Young children often come to public schools from a diverse range of ethnic and socioeconomic backgrounds, bringing with them a variety of American English dialects that are spoken in their homes. The subtle differences between their spoken dialect and the English taught in the classroom can significantly impact the development of students’ listening, language and foundational skills.

Toggle Talk, which was developed by Professor Holly Craig (University of Michigan) under a previous grant funded by the Institute of Education Sciences, uses “contrastive analysis” to teach children how to make situationally-appropriate language choices—providing young children with the vocabulary and language structure awareness necessary to switch between their home language and more formal, academic language. Dr. Jan Edwards, professor in UMD's Department of Hearing and Speech Sciences and Associate Director of the Language Science Center, is planning a closely monitored local rollout of the Toggle Talk curriculum in collaboration with her co-investigators, Jeff Harring (HDQM), Rebecca Silverman (CHSE) and Ana Taboada Barber (CHSE).

“The focus here is on spoken language,” said Dr. Edwards. “It’s a preventative program that teaches children about shifting between dialects as soon as they enter a school environment.”

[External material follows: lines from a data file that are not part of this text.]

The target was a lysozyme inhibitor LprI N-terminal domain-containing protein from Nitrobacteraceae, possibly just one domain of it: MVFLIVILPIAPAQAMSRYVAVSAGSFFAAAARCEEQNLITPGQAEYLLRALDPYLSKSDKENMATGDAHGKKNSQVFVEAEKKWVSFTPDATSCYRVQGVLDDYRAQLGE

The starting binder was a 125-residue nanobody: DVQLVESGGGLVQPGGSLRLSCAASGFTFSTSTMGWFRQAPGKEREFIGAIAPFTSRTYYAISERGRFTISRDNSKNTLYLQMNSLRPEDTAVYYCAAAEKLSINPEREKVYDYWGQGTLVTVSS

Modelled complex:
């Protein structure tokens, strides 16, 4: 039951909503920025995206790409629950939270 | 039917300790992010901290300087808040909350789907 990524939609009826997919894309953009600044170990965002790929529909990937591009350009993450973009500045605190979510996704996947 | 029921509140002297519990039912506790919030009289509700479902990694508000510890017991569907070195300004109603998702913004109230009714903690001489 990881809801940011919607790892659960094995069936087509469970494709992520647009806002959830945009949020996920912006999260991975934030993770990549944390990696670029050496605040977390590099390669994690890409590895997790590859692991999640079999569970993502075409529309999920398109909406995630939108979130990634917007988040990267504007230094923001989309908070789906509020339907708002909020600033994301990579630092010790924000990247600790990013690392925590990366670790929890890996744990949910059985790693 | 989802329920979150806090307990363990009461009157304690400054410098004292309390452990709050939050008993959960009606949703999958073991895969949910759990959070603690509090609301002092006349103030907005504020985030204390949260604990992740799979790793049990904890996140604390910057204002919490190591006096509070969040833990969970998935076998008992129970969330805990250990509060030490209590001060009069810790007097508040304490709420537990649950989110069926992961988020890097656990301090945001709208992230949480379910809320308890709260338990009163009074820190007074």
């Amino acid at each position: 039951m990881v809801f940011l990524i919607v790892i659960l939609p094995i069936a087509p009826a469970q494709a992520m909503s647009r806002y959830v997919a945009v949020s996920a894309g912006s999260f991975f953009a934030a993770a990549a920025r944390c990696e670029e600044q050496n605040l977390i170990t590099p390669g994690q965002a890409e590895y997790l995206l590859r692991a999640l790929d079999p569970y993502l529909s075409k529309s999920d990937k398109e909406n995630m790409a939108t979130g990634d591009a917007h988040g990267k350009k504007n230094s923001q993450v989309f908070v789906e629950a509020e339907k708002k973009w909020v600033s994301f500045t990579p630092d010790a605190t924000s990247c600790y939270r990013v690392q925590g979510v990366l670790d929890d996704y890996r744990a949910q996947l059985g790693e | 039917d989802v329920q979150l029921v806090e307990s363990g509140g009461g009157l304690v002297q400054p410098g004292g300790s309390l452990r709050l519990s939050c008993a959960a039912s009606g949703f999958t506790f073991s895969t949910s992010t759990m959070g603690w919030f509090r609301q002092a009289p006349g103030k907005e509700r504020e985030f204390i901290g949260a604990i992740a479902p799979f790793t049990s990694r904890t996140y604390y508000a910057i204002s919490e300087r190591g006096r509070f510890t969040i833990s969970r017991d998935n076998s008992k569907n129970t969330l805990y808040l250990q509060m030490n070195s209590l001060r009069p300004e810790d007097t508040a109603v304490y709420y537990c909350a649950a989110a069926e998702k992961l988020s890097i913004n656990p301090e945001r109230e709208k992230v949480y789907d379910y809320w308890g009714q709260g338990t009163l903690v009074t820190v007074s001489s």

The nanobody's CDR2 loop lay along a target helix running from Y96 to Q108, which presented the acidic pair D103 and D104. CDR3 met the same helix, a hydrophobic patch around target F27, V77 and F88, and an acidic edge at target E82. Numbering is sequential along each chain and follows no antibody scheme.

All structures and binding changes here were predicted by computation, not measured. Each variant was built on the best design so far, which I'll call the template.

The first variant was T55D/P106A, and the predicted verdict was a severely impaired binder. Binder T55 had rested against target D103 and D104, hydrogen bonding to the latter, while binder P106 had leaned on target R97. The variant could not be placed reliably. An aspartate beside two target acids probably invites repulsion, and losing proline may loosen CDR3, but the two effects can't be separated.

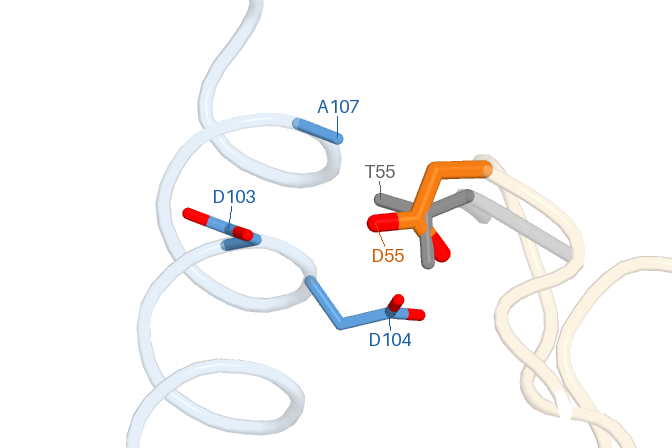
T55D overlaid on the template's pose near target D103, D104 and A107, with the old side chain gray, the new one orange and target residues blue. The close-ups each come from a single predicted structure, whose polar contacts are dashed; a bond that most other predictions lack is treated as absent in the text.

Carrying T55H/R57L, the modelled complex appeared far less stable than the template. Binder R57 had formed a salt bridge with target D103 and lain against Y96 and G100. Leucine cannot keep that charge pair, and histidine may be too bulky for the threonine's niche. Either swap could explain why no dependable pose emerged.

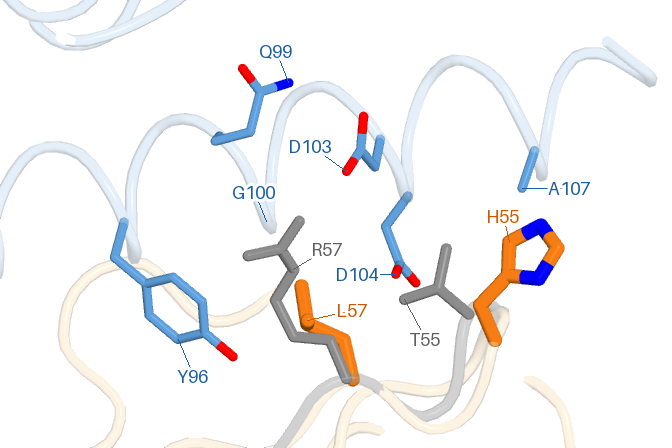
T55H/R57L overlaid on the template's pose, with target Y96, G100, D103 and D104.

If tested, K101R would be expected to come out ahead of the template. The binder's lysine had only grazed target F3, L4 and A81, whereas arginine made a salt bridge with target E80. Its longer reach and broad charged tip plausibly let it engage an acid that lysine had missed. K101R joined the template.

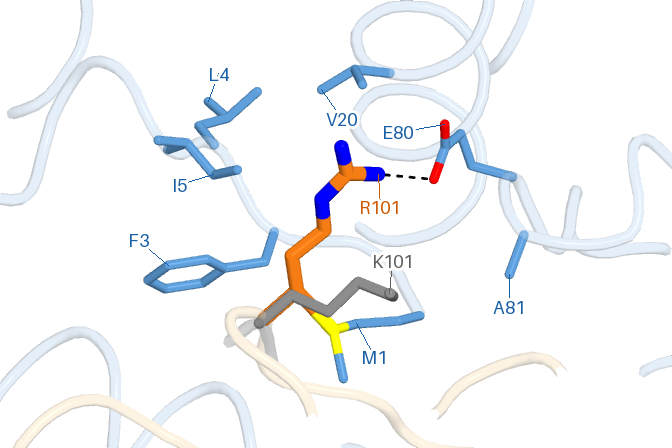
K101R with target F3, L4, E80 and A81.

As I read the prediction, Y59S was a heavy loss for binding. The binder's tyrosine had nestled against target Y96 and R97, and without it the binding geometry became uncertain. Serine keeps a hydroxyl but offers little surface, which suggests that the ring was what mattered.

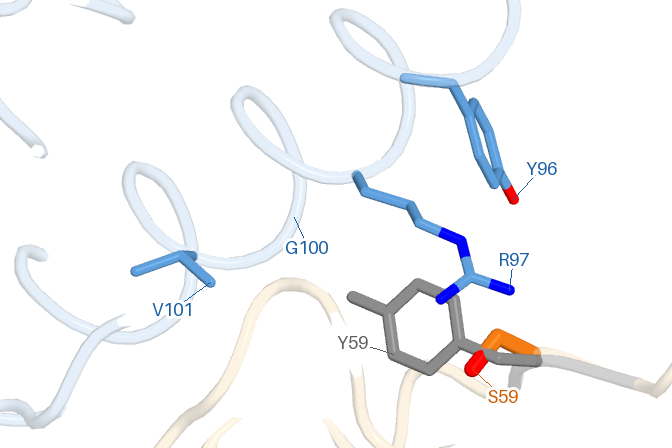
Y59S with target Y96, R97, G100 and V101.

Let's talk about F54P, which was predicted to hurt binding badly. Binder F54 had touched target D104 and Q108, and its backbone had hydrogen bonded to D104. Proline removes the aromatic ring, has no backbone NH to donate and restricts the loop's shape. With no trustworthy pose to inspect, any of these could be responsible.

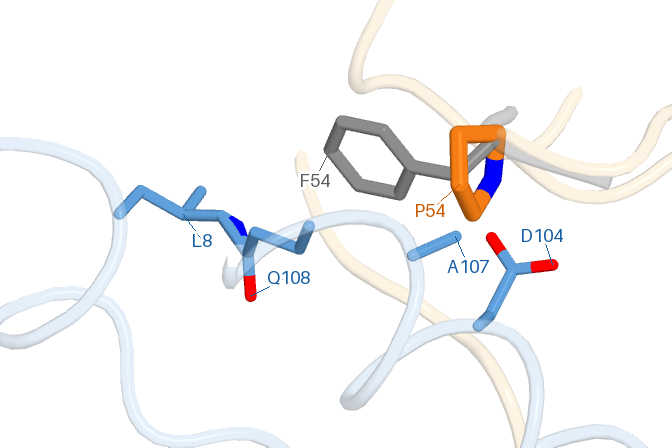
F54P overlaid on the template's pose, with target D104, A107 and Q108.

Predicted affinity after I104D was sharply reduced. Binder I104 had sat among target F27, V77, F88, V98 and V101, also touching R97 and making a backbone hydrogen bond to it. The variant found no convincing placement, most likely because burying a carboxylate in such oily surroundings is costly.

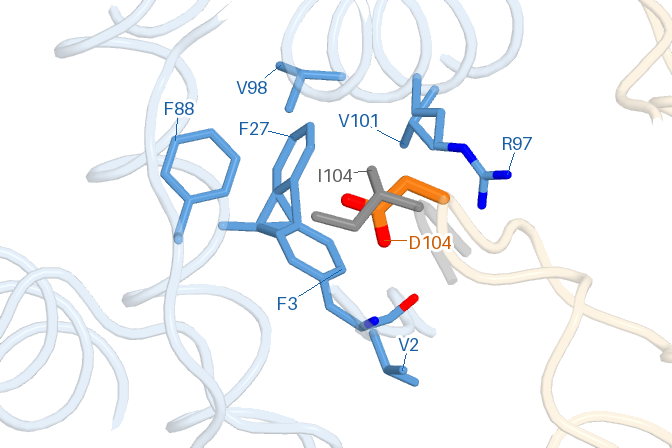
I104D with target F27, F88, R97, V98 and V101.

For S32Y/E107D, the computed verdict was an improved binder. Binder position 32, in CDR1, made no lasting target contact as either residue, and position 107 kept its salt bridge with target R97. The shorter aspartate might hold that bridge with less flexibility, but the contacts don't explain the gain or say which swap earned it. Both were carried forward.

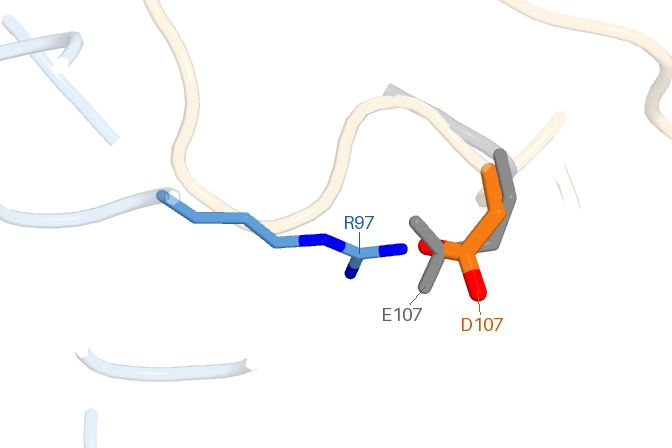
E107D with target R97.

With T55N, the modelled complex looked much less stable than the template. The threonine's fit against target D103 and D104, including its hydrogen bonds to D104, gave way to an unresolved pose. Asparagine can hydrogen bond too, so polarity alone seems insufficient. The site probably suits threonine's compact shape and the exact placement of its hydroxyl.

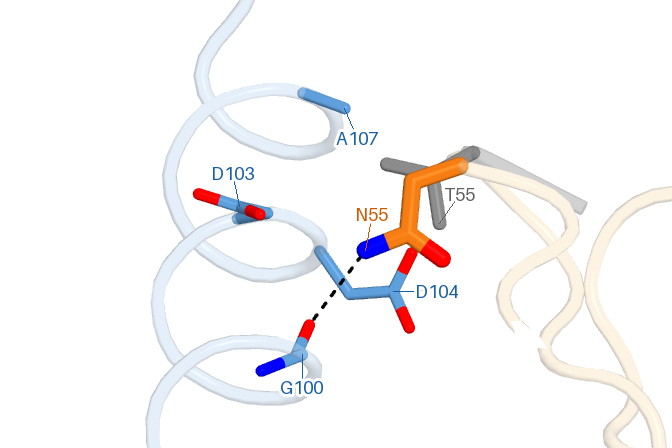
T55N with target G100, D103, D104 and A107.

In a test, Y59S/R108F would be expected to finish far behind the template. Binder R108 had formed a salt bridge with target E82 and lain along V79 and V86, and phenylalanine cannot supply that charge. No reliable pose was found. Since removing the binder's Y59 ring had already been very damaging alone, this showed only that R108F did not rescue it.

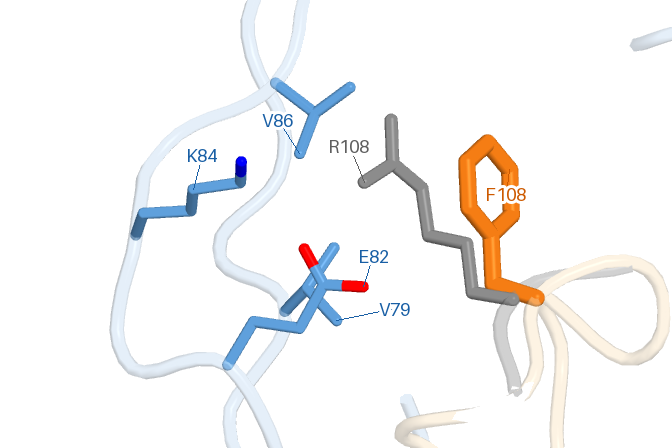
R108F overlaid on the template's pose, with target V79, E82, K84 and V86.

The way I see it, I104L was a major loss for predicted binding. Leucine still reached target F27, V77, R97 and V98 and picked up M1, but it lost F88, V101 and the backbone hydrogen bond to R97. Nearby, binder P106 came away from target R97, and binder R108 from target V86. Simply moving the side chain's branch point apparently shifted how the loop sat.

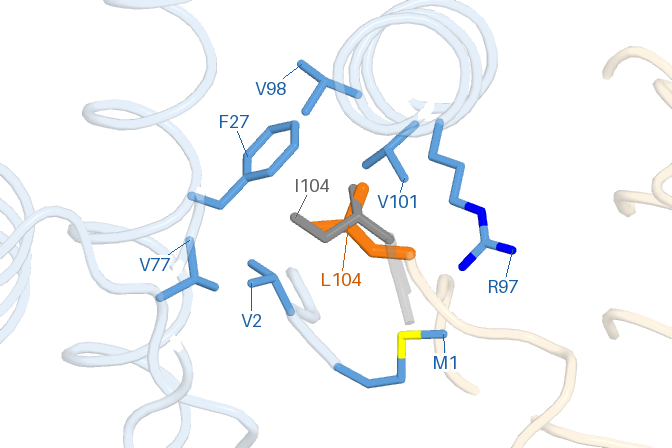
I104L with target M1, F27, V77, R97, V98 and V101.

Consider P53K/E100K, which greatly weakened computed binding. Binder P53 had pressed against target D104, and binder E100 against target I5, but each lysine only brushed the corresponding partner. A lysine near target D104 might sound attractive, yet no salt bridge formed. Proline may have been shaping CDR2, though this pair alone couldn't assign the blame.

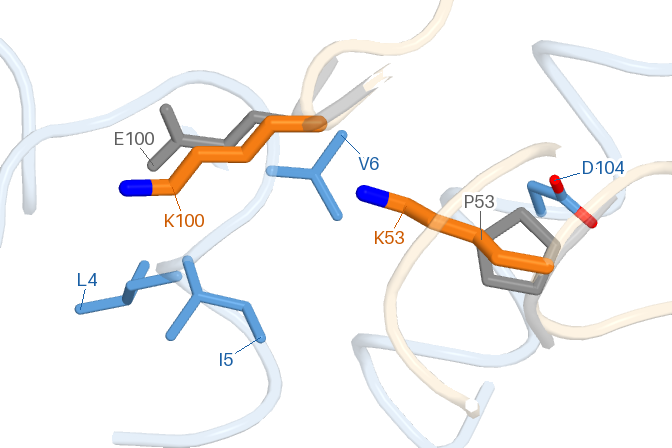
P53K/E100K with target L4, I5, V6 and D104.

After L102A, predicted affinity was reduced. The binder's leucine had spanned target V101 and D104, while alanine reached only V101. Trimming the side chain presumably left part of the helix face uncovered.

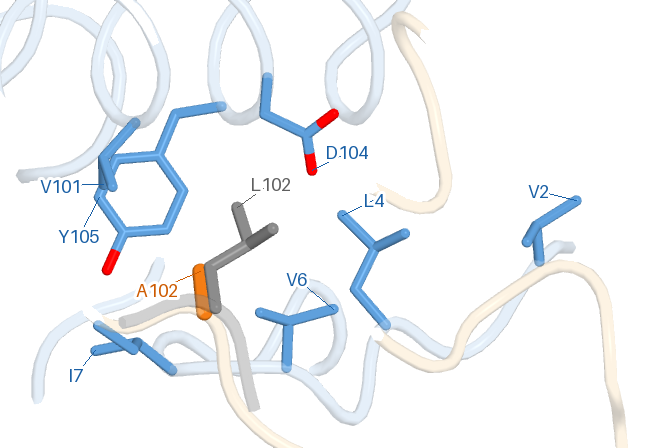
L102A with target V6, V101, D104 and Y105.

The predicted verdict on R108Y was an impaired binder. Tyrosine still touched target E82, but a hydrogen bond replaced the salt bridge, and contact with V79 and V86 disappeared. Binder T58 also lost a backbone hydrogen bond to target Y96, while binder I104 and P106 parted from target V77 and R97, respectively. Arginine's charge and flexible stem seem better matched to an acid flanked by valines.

Part of the reason early exposure to this curriculum is so vital involves how children develop fundamental reading skills, Dr. Edwards said. “We often ask our students to ‘sound it out.’ When the language spoken at home is different than that spoken in the classroom–silent letters or grammatical differences–it can mean real challenges for the students. The earlier we can help students resolve these differences, the better.”

The Toggle Talk curriculum addresses these challenges by teaching young children about language differentiation and how to flexibly shift between two dialects, without devaluing the language spoken within their homes.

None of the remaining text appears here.